WHAT THE TASK ASKS → Please reproduce the lines of the records below from the one holding "4. Would p.Ile53Val" through the one holding "The p.Ile53Val replacement", inclusive, skipping all pictures.

Entries taken from a collection:
Content starts

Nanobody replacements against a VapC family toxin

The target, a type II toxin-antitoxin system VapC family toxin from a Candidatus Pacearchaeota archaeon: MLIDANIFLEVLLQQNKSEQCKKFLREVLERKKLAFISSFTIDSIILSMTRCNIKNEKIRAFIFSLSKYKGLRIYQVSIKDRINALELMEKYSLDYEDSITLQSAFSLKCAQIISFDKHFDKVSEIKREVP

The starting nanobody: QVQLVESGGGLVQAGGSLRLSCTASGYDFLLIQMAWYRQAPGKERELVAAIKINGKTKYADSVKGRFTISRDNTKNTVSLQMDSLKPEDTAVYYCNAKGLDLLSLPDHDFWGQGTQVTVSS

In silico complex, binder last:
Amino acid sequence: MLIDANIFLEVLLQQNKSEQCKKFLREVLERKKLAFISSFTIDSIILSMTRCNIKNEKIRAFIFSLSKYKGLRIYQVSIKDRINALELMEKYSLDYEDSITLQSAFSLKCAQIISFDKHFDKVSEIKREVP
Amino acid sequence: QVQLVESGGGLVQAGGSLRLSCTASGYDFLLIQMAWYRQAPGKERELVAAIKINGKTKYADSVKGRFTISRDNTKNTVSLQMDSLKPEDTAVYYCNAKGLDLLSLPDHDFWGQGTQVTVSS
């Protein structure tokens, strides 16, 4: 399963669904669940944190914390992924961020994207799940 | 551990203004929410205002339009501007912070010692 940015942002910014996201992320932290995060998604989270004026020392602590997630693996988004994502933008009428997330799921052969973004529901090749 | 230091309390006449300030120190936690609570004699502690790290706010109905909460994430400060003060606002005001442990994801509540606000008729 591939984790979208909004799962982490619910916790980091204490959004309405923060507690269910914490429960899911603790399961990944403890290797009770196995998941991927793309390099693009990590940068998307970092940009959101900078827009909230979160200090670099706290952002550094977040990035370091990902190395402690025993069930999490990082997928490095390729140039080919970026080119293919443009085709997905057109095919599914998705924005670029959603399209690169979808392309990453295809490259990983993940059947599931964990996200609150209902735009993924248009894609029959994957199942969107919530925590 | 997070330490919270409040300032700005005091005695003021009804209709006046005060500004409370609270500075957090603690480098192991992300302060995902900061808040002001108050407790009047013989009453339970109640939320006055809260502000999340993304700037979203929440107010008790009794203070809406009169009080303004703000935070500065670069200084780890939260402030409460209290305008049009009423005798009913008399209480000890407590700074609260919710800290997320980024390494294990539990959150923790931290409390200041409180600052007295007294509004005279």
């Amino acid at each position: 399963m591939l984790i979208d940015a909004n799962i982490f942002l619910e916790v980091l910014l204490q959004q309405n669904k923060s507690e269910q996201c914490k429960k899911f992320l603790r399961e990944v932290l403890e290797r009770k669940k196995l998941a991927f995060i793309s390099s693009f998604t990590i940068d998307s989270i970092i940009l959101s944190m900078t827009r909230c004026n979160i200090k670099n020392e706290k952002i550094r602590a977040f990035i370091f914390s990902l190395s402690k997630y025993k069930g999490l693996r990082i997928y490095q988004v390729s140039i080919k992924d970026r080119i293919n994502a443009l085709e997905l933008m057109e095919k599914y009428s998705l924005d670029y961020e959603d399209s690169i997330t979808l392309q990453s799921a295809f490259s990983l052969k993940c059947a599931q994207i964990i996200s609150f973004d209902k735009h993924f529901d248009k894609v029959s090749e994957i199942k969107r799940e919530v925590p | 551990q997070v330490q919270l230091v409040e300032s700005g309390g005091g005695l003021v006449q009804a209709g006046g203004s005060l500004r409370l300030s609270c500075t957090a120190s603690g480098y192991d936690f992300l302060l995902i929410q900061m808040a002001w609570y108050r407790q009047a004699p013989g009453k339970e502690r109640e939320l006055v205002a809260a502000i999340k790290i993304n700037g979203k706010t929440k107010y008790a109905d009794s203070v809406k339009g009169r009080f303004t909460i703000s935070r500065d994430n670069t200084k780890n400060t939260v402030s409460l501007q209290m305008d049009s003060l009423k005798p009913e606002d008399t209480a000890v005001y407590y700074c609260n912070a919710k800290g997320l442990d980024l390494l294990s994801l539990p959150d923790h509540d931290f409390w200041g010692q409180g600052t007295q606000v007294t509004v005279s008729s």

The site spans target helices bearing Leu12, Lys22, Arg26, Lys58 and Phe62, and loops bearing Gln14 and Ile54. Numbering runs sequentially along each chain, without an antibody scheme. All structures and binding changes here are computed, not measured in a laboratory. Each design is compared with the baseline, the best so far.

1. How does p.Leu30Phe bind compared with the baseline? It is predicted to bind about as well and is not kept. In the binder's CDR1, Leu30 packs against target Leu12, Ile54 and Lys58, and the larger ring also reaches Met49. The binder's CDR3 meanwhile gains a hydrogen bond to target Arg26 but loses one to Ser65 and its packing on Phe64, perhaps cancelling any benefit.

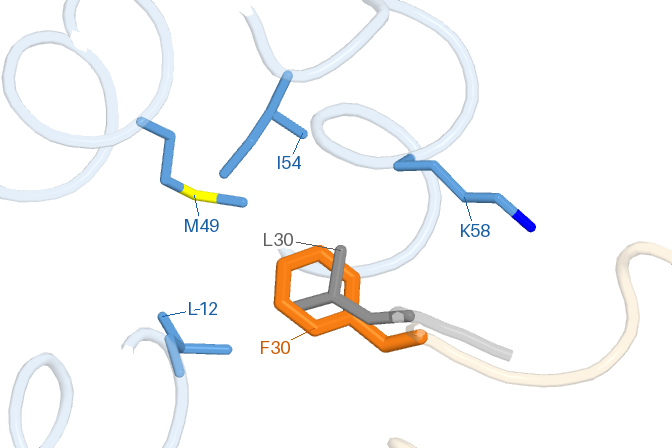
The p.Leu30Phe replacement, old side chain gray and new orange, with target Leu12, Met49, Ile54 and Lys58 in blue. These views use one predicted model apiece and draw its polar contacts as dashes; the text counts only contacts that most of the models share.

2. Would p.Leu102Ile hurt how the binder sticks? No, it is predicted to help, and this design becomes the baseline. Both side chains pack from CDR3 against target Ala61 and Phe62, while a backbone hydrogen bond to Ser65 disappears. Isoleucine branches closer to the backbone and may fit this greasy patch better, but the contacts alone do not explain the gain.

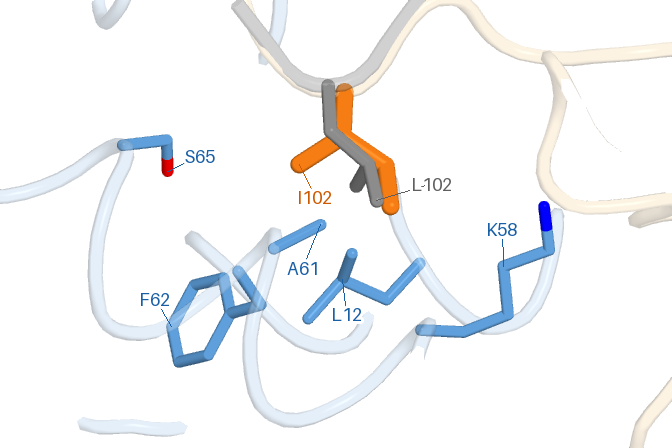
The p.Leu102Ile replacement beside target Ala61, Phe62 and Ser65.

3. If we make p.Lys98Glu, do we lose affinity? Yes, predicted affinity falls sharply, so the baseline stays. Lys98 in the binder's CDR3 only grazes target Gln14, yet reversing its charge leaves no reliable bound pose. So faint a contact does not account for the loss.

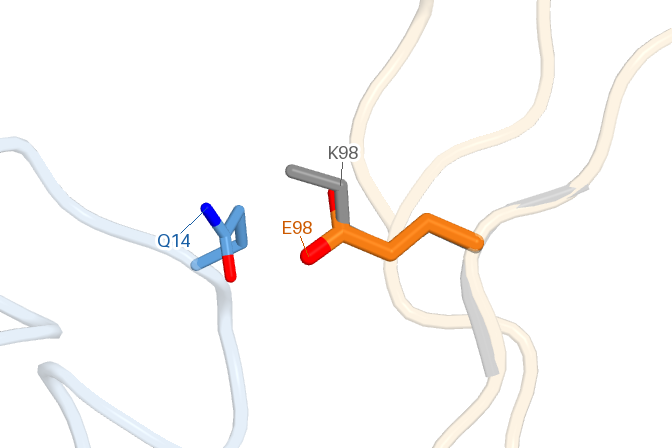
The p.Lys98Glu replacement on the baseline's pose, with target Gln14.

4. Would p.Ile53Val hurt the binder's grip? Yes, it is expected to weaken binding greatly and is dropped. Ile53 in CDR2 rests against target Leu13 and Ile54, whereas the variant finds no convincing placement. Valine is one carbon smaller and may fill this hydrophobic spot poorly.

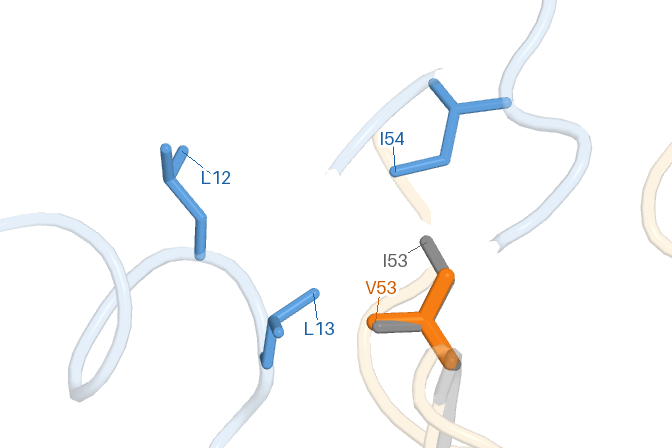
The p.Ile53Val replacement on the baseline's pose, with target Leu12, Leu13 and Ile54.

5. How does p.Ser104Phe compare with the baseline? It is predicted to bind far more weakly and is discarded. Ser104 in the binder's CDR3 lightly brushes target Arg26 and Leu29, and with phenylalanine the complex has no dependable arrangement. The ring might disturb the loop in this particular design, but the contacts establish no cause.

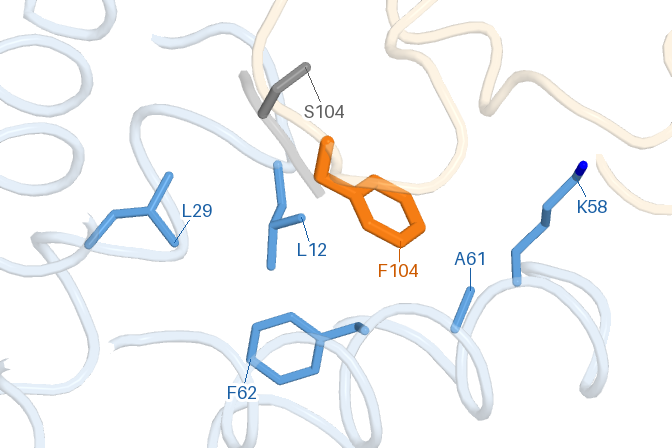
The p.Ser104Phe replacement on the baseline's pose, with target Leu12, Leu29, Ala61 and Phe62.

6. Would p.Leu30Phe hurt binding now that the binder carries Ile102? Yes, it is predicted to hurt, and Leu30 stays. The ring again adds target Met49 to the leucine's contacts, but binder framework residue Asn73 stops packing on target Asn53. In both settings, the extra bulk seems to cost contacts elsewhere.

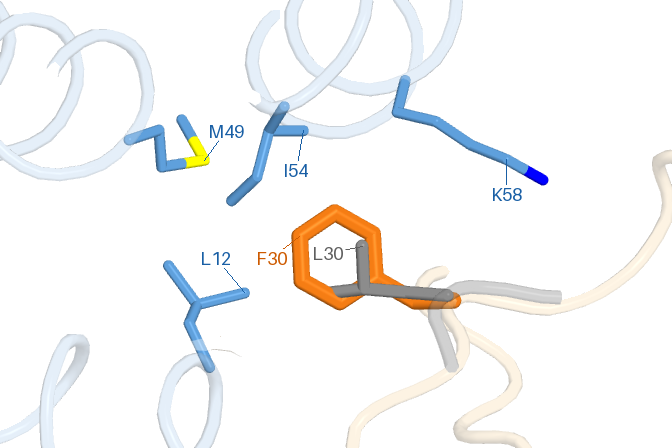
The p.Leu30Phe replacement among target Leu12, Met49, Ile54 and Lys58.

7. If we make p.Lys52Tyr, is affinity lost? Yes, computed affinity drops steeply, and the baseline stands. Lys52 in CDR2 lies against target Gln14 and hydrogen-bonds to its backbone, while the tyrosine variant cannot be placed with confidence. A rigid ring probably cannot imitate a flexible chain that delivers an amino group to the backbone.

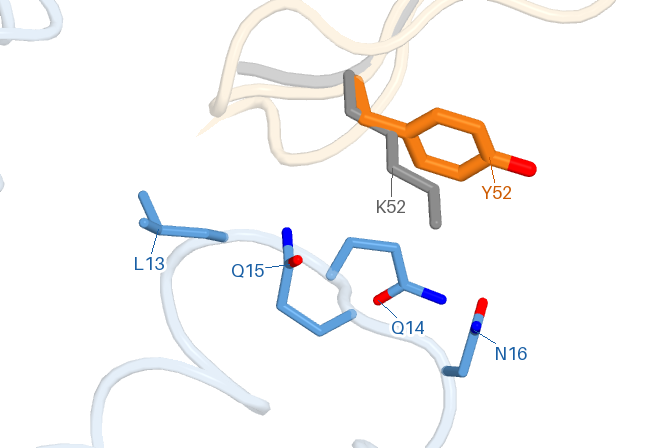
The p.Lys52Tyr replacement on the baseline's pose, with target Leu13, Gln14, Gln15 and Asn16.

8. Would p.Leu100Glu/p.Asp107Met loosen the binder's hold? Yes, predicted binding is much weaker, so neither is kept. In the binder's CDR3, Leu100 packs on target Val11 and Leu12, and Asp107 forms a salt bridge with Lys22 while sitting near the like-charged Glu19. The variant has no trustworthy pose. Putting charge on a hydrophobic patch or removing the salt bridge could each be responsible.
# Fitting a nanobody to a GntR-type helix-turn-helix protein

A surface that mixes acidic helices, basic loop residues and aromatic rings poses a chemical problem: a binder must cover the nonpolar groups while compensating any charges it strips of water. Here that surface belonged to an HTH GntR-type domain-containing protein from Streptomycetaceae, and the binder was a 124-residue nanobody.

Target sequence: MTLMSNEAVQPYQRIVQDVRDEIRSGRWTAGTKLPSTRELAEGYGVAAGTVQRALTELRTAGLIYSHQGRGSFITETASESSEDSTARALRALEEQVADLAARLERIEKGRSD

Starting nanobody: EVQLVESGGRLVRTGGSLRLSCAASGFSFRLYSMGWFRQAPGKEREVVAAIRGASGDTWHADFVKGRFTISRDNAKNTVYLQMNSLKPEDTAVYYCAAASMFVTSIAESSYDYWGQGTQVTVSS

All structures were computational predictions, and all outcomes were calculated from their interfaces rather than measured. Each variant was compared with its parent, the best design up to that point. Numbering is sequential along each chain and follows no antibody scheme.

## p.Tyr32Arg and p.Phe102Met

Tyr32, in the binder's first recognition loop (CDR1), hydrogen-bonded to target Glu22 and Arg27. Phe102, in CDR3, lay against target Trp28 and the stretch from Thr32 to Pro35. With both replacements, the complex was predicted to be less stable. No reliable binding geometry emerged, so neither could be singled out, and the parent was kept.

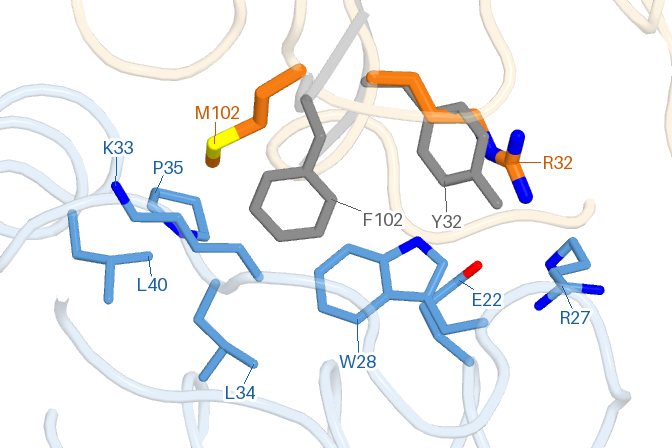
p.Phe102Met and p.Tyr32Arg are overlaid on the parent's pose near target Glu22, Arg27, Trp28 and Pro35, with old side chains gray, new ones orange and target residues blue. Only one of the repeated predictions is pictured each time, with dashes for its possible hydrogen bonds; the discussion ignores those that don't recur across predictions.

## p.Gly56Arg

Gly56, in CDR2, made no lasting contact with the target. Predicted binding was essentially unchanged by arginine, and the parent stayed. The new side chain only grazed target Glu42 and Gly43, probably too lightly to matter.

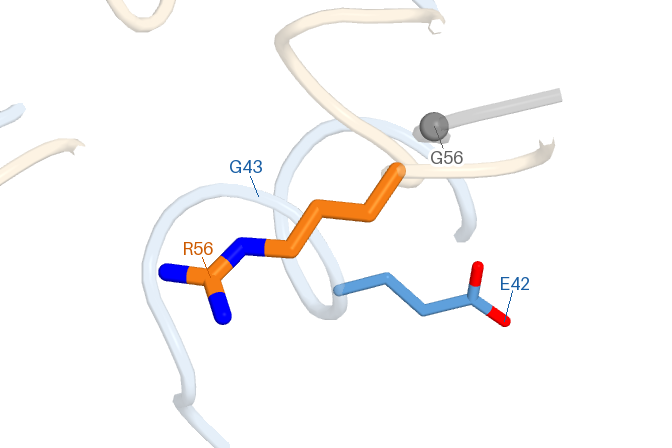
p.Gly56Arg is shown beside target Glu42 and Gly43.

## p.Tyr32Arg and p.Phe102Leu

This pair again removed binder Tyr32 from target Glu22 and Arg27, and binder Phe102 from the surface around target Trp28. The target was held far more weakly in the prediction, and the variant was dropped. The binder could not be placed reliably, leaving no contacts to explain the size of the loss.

Content ends

OUTPUT OF THE TASK →
4. Would p.Ile53Val hurt the binder's grip? Yes, it is expected to weaken binding greatly and is dropped. Ile53 in CDR2 rests against target Leu13 and Ile54, whereas the variant finds no convincing placement. Valine is one carbon smaller and may fill this hydrophobic spot poorly.

The p.Ile53Val replacement on the baseline's pose, with target Leu12, Leu13 and Ile54.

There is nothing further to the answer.